> _Exercise prompt_
Copy all the lines of the data that include the word "strand".

> _Records to process_
|---|

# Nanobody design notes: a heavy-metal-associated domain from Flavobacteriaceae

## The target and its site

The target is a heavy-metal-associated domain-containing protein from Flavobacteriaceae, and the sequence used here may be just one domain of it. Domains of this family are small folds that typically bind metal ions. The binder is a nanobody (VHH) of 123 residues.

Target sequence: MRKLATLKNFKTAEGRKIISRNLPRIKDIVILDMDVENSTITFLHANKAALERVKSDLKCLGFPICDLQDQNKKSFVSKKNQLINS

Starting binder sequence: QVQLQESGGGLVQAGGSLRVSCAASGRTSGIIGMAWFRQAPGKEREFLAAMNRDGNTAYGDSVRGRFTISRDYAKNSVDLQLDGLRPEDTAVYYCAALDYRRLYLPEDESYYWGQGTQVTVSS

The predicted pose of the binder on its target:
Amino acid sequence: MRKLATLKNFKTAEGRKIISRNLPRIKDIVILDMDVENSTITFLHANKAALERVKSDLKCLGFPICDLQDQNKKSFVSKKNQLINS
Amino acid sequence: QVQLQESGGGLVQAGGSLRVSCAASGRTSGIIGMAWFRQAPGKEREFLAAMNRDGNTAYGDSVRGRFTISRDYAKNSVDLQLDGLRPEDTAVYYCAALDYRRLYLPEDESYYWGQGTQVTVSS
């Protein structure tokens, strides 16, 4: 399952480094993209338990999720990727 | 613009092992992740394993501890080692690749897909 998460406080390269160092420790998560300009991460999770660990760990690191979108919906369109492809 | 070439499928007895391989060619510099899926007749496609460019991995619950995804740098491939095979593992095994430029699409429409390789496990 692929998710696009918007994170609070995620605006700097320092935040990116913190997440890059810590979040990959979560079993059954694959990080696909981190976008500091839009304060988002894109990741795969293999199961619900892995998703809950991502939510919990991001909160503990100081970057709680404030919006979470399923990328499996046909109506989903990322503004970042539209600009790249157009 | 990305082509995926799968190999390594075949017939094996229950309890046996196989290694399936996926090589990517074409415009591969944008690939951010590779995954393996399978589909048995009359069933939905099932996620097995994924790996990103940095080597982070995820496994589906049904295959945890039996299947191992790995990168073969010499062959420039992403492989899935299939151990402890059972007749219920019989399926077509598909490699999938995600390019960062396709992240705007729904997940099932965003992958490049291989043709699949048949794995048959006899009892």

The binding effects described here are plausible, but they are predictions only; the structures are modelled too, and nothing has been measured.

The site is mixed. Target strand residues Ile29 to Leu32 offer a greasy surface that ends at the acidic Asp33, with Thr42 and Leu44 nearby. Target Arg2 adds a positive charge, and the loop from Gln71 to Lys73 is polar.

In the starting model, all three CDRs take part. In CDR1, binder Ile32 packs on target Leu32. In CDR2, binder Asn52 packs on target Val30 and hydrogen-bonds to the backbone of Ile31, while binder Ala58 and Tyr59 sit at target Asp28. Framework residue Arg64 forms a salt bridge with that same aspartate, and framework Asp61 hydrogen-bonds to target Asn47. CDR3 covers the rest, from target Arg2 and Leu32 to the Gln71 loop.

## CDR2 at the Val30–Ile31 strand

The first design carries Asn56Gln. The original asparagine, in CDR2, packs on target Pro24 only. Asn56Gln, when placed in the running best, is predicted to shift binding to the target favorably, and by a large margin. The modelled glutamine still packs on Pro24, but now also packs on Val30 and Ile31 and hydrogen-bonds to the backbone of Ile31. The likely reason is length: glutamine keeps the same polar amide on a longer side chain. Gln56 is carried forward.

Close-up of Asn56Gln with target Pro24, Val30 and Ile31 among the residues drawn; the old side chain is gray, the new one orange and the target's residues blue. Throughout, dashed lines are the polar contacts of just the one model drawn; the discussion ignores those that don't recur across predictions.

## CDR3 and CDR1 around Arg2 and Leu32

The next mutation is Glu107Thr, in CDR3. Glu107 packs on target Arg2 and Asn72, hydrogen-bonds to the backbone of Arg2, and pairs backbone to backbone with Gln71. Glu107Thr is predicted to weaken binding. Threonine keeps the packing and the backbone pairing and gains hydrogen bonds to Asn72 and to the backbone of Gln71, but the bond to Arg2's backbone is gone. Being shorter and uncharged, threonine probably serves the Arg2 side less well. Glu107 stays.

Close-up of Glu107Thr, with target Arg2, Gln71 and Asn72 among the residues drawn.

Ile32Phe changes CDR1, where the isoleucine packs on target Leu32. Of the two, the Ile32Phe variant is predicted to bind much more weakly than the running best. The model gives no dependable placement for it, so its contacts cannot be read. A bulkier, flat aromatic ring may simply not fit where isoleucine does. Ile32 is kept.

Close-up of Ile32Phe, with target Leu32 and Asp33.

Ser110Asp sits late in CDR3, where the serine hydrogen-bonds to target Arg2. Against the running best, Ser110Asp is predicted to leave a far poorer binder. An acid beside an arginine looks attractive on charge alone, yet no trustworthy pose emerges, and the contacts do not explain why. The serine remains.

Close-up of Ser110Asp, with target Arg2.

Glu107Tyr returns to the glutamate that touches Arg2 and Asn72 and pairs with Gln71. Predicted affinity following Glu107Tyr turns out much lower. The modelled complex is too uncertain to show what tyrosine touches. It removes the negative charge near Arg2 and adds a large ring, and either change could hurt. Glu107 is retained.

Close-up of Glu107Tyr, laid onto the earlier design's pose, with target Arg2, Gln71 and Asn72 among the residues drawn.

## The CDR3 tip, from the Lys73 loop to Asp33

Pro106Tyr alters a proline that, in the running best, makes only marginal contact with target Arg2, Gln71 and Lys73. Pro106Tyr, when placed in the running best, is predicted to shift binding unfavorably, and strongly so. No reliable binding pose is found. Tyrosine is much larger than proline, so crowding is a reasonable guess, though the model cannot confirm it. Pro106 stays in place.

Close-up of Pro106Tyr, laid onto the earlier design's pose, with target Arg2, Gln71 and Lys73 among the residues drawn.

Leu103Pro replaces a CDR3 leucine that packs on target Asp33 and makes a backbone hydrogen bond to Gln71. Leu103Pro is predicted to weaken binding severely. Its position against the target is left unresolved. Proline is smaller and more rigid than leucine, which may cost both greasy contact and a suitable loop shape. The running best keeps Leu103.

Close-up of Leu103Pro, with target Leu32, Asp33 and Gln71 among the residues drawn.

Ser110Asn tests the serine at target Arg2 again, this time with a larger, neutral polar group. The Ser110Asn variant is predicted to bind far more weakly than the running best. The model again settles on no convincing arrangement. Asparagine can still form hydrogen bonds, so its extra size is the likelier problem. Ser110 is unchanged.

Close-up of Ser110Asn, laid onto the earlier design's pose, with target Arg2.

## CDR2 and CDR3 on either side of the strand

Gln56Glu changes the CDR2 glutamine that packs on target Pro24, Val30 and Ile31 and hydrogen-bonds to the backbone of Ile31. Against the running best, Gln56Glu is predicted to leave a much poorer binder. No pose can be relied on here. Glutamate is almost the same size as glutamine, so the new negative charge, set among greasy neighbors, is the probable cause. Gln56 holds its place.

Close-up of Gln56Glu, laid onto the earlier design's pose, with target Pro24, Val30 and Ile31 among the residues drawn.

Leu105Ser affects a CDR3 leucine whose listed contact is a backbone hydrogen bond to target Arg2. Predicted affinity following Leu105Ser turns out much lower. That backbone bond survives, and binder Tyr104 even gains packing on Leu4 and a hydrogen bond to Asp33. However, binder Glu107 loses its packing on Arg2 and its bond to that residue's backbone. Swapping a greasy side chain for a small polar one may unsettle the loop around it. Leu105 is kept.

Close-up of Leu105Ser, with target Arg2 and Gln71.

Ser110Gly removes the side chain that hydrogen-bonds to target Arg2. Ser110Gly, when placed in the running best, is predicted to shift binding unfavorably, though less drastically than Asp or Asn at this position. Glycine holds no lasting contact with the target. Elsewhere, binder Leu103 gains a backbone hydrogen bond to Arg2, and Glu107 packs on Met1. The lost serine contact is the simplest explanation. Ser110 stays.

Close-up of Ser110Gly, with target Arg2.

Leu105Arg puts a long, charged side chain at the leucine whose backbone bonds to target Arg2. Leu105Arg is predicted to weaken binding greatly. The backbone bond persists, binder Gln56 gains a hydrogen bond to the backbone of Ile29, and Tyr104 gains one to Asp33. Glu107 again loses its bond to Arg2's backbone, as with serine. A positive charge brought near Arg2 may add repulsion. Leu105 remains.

|---|

> _Exercise response_
The site is mixed. Target strand residues Ile29 to Leu32 offer a greasy surface that ends at the acidic Asp33, with Thr42 and Leu44 nearby. Target Arg2 adds a positive charge, and the loop from Gln71 to Lys73 is polar.
## CDR2 at the Val30–Ile31 strand
## CDR2 and CDR3 on either side of the strand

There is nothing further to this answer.